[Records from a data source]
┄┄┄┄┄┄┄┄┄┄

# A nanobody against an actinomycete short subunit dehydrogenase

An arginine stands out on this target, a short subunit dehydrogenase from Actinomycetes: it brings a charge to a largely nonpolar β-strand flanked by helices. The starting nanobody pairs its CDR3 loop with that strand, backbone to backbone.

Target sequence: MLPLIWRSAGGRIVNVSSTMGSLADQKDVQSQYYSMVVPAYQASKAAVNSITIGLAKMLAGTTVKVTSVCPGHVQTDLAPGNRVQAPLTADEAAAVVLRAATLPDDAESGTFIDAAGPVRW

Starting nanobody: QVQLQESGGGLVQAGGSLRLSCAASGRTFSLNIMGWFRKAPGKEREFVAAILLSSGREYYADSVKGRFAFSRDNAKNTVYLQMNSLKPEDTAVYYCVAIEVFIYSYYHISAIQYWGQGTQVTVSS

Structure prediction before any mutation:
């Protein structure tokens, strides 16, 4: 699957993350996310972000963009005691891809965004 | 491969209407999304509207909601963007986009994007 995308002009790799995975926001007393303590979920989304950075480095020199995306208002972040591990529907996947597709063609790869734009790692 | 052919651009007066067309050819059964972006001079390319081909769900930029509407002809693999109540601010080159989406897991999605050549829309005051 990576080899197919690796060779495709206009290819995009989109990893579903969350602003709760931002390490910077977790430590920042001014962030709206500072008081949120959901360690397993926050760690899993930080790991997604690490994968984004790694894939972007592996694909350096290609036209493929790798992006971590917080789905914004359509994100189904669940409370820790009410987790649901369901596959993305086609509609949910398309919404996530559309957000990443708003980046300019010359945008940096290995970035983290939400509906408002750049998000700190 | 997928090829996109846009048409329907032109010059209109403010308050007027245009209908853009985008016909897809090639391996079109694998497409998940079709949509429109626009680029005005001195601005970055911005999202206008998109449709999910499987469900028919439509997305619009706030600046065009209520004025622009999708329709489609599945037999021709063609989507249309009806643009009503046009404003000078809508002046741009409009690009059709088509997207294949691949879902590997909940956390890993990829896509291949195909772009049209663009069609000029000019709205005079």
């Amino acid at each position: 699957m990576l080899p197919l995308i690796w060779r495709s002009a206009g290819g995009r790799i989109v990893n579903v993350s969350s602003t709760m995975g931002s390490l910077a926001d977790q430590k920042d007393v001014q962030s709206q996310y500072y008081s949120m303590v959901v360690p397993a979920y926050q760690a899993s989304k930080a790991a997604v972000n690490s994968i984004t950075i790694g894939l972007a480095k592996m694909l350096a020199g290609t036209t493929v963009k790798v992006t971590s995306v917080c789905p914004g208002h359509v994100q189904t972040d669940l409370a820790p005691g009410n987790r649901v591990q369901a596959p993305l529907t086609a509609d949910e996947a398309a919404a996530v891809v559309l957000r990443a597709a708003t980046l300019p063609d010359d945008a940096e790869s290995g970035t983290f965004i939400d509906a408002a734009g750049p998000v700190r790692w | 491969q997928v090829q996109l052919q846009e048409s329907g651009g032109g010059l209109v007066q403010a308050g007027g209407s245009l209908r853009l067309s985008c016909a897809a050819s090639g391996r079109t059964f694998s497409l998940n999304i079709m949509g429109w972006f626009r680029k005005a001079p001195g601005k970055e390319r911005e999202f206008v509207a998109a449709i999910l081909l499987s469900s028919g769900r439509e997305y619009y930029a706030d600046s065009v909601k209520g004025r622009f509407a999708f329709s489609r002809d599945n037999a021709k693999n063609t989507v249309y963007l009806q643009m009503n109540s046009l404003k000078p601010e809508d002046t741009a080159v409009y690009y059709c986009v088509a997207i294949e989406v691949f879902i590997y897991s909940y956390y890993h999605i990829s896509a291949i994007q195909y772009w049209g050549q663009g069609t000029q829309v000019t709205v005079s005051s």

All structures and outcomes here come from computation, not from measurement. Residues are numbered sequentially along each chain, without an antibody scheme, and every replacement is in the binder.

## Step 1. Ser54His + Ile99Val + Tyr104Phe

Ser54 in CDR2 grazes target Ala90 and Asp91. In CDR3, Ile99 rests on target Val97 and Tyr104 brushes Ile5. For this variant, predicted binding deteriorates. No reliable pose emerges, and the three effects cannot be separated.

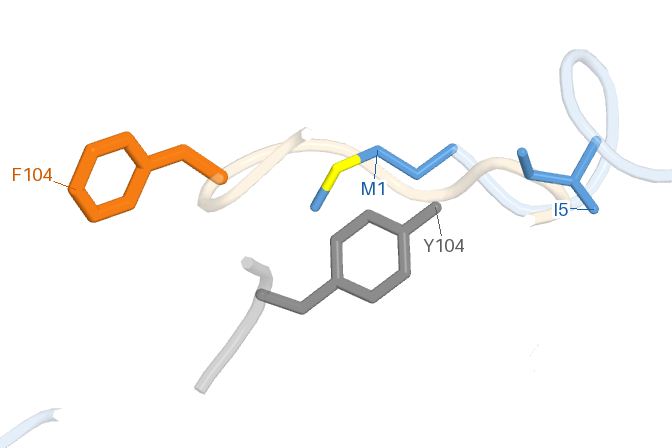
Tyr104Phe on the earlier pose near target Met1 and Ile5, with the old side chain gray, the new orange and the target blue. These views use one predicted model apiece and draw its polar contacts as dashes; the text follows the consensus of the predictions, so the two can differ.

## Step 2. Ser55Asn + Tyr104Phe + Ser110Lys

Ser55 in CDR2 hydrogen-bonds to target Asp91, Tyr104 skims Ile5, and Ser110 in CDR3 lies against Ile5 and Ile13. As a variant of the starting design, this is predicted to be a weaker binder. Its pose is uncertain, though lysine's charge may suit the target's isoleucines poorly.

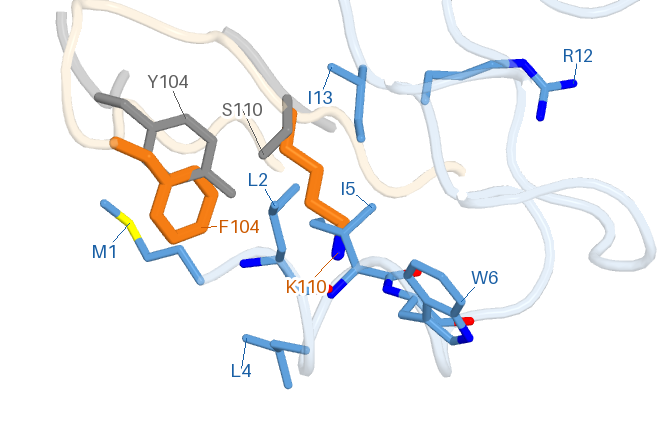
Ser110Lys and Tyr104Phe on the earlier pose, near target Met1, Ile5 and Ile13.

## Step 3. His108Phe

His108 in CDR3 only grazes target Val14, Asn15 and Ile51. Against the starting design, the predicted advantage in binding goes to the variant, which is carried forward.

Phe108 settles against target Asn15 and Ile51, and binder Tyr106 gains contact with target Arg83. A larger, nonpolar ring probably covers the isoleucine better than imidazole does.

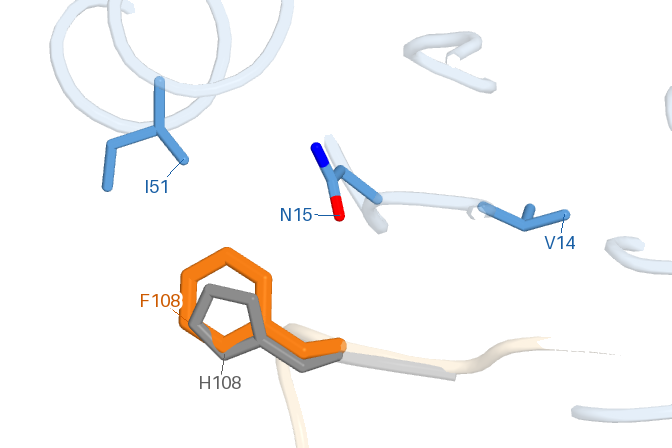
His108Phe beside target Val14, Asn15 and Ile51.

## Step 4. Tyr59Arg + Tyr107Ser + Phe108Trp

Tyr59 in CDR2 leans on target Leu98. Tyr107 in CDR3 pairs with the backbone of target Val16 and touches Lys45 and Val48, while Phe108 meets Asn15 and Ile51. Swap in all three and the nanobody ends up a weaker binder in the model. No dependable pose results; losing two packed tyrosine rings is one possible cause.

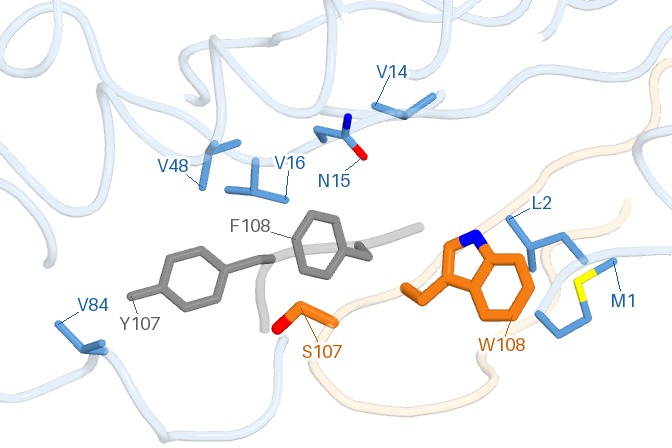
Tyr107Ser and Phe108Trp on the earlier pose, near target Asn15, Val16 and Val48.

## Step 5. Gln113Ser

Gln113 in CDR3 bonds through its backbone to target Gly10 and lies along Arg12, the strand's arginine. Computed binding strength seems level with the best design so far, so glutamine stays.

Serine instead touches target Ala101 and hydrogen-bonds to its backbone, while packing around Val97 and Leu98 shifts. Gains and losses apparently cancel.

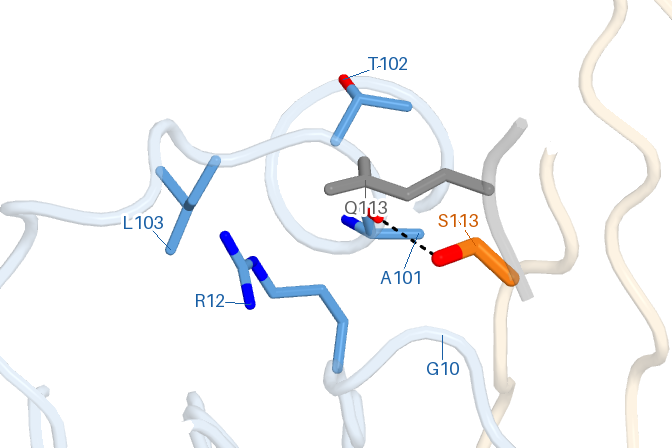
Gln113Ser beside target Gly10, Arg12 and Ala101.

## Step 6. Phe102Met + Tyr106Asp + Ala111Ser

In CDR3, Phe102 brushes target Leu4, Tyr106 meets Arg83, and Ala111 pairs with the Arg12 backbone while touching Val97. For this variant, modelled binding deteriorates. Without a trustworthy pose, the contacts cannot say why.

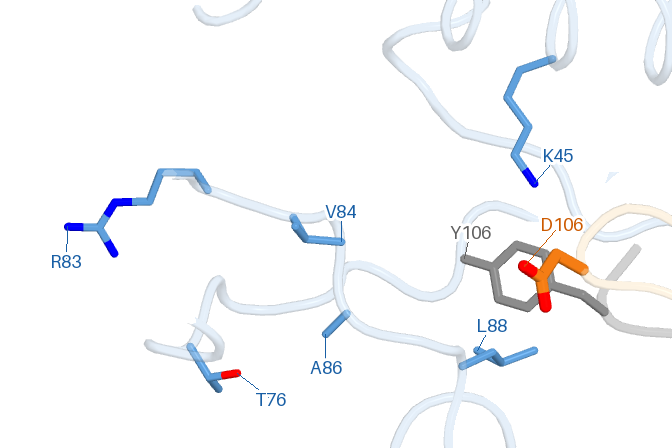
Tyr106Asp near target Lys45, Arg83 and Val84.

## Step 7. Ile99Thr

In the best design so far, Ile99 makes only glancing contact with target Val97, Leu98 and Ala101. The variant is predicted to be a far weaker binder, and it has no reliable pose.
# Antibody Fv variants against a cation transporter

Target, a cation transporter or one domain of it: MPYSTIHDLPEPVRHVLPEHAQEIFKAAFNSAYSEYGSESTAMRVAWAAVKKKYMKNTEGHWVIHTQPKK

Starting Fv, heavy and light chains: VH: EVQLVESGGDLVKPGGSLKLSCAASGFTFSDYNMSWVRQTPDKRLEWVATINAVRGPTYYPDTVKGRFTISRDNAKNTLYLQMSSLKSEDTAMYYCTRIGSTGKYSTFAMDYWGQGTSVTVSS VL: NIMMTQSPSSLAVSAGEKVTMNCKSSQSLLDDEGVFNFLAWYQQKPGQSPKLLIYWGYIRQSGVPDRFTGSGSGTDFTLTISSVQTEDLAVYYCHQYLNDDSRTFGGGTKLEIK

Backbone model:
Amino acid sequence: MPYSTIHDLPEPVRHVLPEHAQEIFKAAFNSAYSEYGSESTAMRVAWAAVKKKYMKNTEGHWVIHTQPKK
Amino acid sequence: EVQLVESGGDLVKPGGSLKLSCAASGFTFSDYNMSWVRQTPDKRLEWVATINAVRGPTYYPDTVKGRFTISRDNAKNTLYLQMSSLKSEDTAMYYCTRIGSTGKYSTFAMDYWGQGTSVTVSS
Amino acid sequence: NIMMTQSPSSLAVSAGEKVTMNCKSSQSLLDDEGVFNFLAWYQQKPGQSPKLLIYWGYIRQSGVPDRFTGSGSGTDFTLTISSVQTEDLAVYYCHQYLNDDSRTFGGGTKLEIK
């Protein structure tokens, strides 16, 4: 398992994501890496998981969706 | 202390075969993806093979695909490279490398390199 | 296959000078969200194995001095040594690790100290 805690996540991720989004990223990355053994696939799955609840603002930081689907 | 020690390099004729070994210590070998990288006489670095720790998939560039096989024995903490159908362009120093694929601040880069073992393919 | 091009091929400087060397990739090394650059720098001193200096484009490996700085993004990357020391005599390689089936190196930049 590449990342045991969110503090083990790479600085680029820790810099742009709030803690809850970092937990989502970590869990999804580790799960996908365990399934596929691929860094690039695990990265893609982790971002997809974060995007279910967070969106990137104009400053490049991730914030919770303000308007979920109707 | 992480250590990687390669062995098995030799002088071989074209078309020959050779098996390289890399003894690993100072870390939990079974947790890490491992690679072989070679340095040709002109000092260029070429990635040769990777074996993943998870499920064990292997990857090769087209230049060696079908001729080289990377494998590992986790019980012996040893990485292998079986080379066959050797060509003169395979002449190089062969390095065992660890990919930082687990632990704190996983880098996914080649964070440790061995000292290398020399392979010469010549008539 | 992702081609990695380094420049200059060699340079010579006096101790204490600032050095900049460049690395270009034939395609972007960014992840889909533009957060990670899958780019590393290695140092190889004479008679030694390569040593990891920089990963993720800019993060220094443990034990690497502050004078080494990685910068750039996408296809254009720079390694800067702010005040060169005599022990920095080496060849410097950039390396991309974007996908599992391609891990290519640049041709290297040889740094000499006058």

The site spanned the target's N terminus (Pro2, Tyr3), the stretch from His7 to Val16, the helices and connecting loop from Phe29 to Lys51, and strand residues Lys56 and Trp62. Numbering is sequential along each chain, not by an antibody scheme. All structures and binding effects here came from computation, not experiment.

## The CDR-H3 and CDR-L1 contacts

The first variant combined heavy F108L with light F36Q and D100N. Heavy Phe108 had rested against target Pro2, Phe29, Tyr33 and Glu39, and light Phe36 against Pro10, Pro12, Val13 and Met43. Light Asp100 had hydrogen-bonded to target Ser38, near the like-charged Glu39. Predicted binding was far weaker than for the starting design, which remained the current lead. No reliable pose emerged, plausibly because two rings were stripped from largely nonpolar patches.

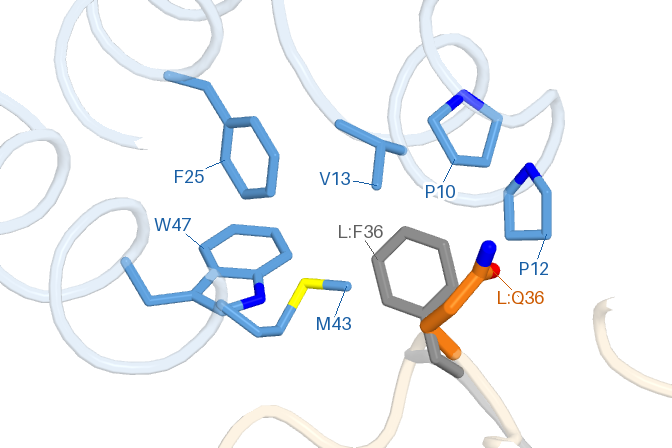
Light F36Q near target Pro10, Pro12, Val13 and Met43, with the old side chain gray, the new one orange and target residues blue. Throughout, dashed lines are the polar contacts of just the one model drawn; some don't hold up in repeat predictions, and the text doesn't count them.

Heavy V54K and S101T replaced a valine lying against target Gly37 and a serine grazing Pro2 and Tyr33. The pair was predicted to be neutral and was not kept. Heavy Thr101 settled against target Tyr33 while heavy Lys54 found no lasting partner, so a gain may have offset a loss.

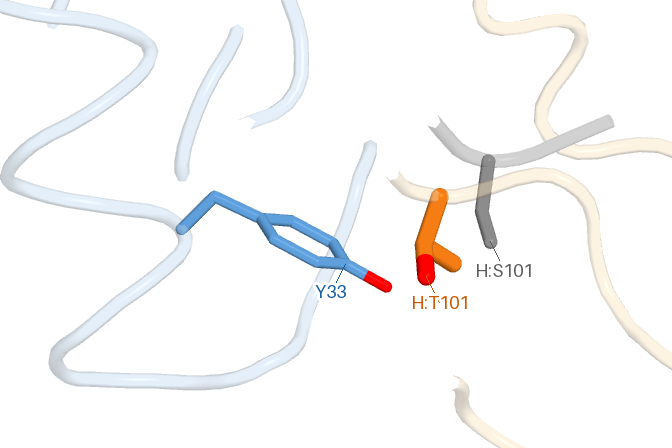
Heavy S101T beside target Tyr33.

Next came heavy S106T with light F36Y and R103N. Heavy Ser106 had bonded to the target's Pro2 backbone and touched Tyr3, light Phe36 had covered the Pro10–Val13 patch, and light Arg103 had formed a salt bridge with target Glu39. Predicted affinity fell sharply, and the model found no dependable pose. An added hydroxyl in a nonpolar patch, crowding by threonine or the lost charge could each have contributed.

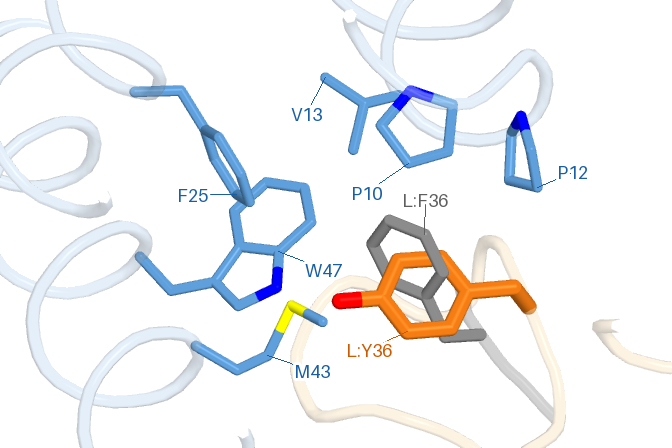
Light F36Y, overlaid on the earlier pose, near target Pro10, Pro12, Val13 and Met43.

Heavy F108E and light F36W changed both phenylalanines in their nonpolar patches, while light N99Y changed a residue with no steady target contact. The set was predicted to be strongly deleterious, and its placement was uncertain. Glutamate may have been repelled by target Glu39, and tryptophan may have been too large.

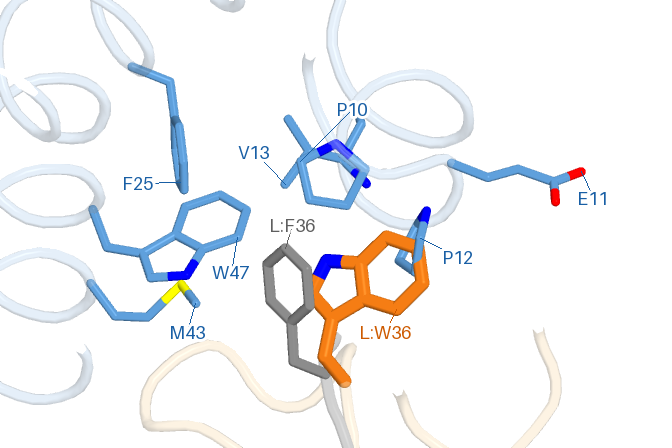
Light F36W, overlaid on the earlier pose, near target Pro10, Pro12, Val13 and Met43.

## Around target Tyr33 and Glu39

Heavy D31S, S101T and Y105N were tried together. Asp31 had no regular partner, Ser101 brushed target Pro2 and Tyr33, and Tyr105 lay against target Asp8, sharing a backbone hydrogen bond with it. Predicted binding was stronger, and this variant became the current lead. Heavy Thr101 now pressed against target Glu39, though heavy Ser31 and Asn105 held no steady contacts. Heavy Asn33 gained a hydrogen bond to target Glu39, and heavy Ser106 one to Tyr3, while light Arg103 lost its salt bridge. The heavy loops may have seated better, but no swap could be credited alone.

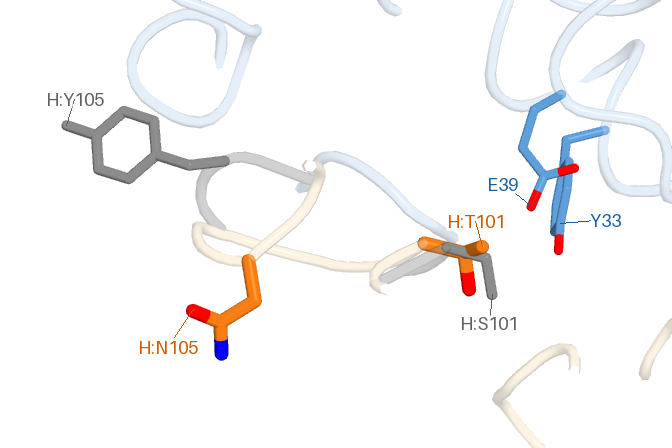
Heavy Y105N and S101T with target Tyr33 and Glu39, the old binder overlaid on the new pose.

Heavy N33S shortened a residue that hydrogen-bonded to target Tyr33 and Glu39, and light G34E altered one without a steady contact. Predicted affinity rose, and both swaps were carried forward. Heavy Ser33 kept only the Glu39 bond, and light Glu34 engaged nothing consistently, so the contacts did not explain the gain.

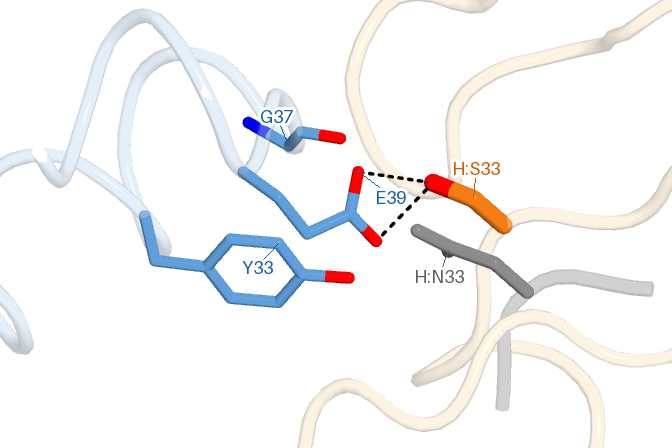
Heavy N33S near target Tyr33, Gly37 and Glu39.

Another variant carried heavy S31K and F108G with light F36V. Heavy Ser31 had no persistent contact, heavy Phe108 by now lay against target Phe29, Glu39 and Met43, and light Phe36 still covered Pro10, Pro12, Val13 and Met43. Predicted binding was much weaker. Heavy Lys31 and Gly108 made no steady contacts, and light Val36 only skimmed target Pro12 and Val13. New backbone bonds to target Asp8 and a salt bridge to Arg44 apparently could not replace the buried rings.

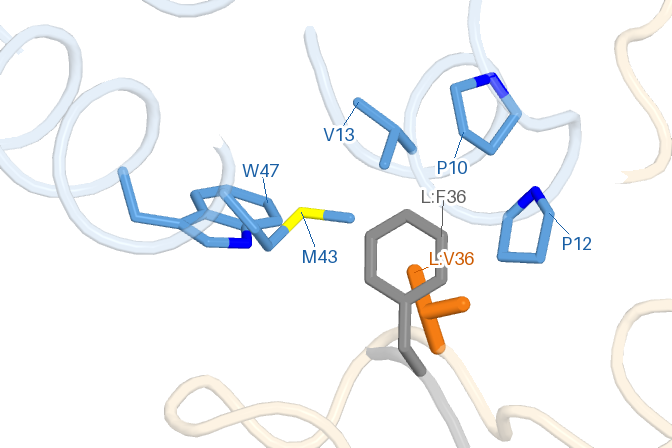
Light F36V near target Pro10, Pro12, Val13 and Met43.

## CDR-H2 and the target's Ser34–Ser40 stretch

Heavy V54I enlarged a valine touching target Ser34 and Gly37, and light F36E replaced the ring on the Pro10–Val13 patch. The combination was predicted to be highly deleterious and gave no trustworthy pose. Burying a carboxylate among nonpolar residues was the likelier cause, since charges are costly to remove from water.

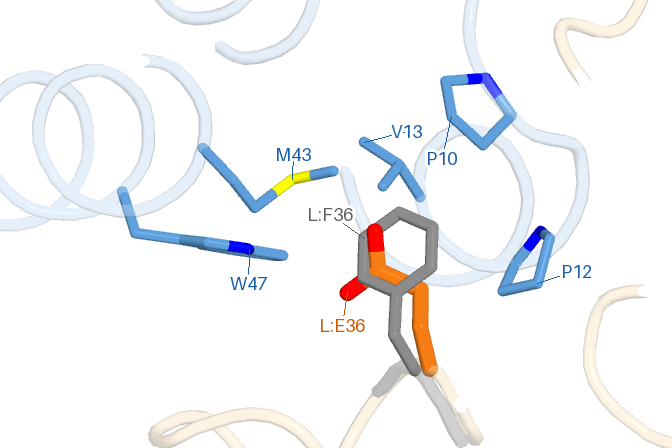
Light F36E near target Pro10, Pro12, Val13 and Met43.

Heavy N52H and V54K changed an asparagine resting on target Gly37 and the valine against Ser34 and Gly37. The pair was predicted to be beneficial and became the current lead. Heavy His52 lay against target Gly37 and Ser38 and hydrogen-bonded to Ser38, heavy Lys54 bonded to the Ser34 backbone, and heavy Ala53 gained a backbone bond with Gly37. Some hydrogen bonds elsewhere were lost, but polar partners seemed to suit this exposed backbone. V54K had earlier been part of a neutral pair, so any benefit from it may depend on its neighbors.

┄┄┄┄┄┄┄┄┄┄

WORK REQUIRED :: Wherever a line of the records above contains the string "gray", copy that line out.

YOUR RESPONSE ::
Tyr104Phe on the earlier pose near target Met1 and Ile5, with the old side chain gray, the new orange and the target blue. These views use one predicted model apiece and draw its polar contacts as dashes; the text follows the consensus of the predictions, so the two can differ.
Light F36Q near target Pro10, Pro12, Val13 and Met43, with the old side chain gray, the new one orange and target residues blue. Throughout, dashed lines are the polar contacts of just the one model drawn; some don't hold up in repeat predictions, and the text doesn't count them.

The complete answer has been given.